:: About this exercise ::
In the data below, the answer is the run of lines from the line containing "The binder has" through the line containing "Solution. It is", both included; print it exactly and nothing else.

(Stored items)
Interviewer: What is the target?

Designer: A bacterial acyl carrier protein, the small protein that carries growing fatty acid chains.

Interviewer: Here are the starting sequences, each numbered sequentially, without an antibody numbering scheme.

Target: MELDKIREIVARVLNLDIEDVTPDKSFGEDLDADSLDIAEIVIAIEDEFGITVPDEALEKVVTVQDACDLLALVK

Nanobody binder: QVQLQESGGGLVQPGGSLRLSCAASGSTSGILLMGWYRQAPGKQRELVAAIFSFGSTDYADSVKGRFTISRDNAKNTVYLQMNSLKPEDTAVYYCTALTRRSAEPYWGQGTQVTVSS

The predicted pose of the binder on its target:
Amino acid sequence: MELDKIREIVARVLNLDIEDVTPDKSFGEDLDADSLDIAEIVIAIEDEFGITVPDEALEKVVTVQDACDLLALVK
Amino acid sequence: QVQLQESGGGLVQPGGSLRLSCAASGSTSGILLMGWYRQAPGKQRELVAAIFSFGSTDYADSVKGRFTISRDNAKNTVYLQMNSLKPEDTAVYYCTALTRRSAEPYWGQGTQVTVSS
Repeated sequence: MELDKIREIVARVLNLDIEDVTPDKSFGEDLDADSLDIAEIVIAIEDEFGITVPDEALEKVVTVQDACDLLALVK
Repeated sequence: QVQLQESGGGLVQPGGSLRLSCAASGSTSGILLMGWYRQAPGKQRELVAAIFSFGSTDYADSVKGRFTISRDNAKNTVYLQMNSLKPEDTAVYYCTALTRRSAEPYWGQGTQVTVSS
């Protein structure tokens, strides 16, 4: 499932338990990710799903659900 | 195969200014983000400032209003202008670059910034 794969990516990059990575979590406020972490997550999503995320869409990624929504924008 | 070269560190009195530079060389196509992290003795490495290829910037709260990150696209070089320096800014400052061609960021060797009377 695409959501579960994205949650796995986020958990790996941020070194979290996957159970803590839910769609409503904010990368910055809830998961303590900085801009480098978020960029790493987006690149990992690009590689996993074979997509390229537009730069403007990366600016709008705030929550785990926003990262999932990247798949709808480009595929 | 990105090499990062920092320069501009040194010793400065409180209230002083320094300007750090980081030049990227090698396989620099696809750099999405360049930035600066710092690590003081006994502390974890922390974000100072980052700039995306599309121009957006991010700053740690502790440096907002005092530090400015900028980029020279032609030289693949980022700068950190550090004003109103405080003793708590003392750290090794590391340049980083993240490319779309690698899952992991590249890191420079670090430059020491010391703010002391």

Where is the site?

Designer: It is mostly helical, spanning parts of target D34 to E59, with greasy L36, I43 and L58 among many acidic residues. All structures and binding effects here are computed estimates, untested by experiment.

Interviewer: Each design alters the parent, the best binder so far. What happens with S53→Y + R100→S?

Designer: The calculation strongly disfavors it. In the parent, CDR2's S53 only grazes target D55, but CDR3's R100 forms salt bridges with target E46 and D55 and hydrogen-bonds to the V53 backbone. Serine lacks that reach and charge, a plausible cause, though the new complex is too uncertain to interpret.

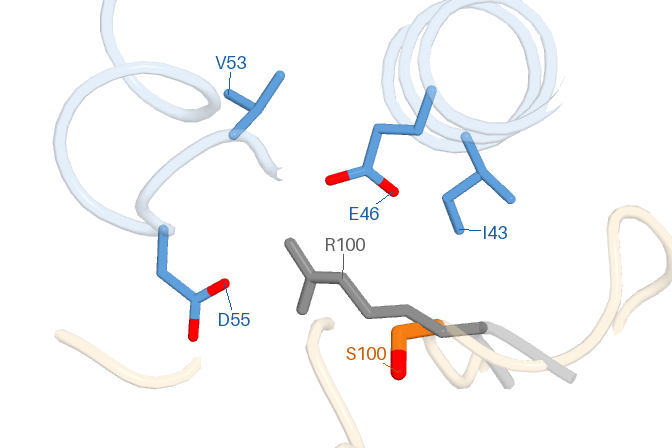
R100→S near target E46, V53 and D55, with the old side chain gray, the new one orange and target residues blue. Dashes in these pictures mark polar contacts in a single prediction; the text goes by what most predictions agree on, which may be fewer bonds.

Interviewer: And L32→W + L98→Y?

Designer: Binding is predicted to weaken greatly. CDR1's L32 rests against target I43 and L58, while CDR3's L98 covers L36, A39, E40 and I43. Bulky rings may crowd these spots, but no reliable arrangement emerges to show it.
...
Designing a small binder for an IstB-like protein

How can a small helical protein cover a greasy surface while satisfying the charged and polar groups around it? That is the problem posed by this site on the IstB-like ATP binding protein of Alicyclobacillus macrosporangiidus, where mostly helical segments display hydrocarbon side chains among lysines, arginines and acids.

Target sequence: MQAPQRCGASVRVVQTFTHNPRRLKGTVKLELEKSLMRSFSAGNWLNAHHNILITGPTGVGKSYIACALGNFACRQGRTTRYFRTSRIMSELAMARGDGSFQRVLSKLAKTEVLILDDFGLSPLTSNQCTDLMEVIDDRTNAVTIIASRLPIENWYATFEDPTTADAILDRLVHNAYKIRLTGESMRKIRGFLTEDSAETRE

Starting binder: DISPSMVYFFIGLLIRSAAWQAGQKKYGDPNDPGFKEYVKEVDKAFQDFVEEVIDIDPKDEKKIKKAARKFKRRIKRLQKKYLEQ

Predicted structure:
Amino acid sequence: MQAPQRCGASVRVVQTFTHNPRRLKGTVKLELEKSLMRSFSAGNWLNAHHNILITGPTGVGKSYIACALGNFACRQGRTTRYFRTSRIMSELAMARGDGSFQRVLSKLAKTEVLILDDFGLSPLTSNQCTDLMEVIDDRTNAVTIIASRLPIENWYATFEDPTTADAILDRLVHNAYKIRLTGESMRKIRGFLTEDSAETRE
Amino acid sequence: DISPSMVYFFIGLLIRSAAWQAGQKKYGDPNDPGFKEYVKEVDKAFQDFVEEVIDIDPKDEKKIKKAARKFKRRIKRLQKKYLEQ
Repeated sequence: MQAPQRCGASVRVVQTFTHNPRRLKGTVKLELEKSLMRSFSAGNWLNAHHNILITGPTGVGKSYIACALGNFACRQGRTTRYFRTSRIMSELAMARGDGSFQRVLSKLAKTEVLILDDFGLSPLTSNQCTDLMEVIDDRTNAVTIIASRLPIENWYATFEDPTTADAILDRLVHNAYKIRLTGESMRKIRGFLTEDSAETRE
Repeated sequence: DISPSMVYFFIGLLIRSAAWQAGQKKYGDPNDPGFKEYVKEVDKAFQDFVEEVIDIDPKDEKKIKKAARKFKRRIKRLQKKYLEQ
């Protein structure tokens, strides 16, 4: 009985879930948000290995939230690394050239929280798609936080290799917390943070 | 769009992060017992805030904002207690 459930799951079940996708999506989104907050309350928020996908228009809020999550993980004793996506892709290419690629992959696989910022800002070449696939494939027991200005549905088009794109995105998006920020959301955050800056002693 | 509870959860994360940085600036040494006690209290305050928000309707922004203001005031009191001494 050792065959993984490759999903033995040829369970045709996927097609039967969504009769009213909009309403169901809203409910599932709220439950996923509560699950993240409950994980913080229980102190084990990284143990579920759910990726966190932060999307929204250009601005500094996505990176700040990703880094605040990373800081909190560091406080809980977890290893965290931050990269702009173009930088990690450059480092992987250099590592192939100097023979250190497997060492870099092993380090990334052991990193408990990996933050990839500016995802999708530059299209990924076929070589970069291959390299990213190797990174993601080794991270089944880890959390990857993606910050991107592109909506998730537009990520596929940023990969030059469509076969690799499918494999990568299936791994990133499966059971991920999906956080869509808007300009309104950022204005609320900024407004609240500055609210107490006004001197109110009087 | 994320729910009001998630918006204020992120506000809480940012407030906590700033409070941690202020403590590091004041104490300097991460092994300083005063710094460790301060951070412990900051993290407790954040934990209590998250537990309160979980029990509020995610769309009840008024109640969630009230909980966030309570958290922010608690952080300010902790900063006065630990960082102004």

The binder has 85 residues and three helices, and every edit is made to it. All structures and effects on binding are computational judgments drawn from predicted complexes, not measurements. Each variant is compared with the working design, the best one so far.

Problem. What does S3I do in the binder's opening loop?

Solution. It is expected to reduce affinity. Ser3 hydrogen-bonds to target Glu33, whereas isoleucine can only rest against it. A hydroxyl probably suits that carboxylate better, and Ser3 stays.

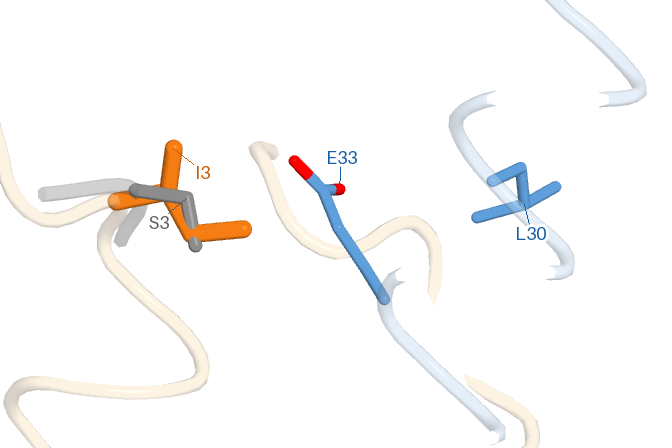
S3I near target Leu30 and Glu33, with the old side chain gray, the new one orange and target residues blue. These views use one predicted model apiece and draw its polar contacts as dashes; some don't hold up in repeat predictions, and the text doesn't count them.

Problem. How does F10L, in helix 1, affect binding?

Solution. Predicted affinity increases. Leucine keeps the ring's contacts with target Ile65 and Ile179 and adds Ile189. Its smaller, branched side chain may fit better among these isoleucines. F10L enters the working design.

:: Output of the exercise ::
The binder has 85 residues and three helices, and every edit is made to it. All structures and effects on binding are computational judgments drawn from predicted complexes, not measurements. Each variant is compared with the working design, the best one so far.

Problem. What does S3I do in the binder's opening loop?

Solution. It is expected to reduce affinity. Ser3 hydrogen-bonds to target Glu33, whereas isoleucine can only rest against it. A hydroxyl probably suits that carboxylate better, and Ser3 stays.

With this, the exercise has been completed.